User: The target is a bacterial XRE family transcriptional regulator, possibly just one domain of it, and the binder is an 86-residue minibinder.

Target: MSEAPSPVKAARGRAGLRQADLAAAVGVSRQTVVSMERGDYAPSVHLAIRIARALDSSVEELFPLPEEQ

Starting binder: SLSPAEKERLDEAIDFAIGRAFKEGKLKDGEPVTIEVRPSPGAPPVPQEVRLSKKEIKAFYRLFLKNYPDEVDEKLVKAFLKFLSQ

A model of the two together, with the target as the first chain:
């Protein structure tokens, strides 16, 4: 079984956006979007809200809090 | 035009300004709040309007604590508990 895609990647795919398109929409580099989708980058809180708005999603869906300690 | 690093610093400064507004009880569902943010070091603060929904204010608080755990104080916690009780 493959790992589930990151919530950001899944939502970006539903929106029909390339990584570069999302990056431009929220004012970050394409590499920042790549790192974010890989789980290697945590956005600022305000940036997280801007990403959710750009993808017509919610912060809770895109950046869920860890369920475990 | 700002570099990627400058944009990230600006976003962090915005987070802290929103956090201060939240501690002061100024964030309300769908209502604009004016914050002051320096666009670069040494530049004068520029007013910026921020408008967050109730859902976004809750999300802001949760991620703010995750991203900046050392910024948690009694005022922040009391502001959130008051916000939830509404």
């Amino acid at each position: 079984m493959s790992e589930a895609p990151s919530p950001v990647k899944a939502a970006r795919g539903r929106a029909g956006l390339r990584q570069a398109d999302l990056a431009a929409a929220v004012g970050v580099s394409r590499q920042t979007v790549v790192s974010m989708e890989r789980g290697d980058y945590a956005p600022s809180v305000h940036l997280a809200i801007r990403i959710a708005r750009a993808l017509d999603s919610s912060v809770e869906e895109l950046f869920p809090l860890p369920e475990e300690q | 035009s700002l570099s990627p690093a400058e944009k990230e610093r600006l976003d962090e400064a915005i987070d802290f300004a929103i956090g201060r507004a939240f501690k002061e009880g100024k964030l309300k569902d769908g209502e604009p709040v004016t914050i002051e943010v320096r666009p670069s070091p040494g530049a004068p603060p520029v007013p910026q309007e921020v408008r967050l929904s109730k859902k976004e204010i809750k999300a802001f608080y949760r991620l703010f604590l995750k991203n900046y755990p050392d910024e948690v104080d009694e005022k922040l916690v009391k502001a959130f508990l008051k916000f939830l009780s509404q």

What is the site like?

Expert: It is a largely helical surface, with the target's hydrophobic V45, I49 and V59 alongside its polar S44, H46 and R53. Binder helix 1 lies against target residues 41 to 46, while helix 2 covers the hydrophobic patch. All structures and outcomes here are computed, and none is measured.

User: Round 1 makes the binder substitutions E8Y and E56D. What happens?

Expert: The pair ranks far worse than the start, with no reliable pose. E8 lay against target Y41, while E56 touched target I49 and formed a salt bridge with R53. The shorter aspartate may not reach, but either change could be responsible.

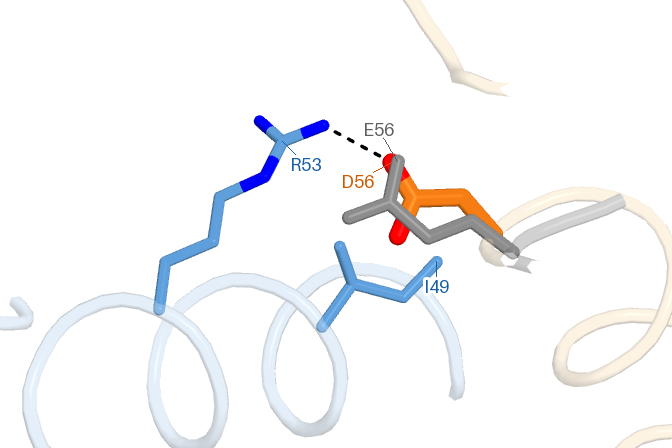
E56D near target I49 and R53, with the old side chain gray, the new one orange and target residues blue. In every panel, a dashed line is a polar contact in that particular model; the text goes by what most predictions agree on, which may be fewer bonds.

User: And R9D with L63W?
⁂
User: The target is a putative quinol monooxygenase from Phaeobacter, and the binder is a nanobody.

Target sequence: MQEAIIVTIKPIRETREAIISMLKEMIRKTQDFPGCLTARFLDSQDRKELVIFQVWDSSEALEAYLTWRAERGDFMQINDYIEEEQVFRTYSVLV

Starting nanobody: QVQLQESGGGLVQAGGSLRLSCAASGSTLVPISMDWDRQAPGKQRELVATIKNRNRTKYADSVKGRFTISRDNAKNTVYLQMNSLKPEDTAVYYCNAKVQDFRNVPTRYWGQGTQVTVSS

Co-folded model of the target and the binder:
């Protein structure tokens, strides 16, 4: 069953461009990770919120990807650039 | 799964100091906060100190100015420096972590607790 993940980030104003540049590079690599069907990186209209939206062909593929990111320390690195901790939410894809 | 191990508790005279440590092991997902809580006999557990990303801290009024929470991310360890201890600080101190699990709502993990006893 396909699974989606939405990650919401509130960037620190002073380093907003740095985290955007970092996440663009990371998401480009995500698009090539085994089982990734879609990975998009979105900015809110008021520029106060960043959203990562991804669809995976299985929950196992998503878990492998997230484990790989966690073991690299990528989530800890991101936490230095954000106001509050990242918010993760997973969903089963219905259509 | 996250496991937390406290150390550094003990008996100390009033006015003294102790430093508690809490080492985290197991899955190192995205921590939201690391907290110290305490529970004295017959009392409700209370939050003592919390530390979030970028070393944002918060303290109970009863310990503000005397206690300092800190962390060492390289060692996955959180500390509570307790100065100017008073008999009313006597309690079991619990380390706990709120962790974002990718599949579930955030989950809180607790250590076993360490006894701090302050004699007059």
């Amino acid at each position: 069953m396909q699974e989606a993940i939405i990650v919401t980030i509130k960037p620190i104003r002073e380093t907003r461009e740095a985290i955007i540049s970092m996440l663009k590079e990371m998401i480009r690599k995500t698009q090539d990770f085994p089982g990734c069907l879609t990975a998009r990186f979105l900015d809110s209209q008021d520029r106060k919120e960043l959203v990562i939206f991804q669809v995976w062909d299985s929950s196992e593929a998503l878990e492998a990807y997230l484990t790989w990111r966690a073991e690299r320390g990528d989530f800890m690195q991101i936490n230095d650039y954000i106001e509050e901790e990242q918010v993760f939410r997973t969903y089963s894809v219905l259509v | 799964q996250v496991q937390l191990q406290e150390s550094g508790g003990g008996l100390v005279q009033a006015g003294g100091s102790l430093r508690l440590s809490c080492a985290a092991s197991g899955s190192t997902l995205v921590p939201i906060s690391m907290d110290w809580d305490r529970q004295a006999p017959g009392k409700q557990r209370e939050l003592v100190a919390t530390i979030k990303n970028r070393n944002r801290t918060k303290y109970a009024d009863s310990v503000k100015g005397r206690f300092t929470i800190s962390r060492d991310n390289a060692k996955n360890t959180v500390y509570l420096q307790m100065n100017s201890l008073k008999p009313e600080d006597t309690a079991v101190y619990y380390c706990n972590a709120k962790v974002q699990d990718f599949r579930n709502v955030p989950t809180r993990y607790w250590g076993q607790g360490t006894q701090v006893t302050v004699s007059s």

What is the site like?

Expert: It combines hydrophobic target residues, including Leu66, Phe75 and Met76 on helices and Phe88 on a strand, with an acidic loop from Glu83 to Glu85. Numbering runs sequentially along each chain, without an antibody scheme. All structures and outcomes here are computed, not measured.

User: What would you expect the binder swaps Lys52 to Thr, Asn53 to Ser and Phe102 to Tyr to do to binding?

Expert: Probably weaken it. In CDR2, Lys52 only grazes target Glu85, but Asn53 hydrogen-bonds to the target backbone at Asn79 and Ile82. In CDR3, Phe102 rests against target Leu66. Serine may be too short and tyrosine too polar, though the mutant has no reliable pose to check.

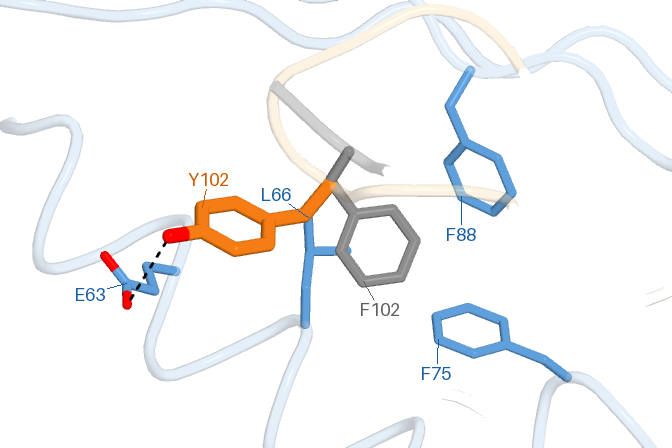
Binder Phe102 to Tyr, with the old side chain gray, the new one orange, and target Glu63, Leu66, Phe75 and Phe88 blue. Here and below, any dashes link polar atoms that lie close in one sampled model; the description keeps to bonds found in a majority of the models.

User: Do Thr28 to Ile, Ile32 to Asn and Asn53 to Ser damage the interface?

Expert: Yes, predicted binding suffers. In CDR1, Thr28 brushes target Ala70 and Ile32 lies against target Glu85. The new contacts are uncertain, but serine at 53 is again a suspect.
⁂
Wherever the string "from" is found in the listing above, copy the line that contains it.

User: The target is a putative quinol monooxygenase from Phaeobacter, and the binder is a nanobody.
Expert: It combines hydrophobic target residues, including Leu66, Phe75 and Met76 on helices and Phe88 on a strand, with an acidic loop from Glu83 to Glu85. Numbering runs sequentially along each chain, without an antibody scheme. All structures and outcomes here are computed, not measured.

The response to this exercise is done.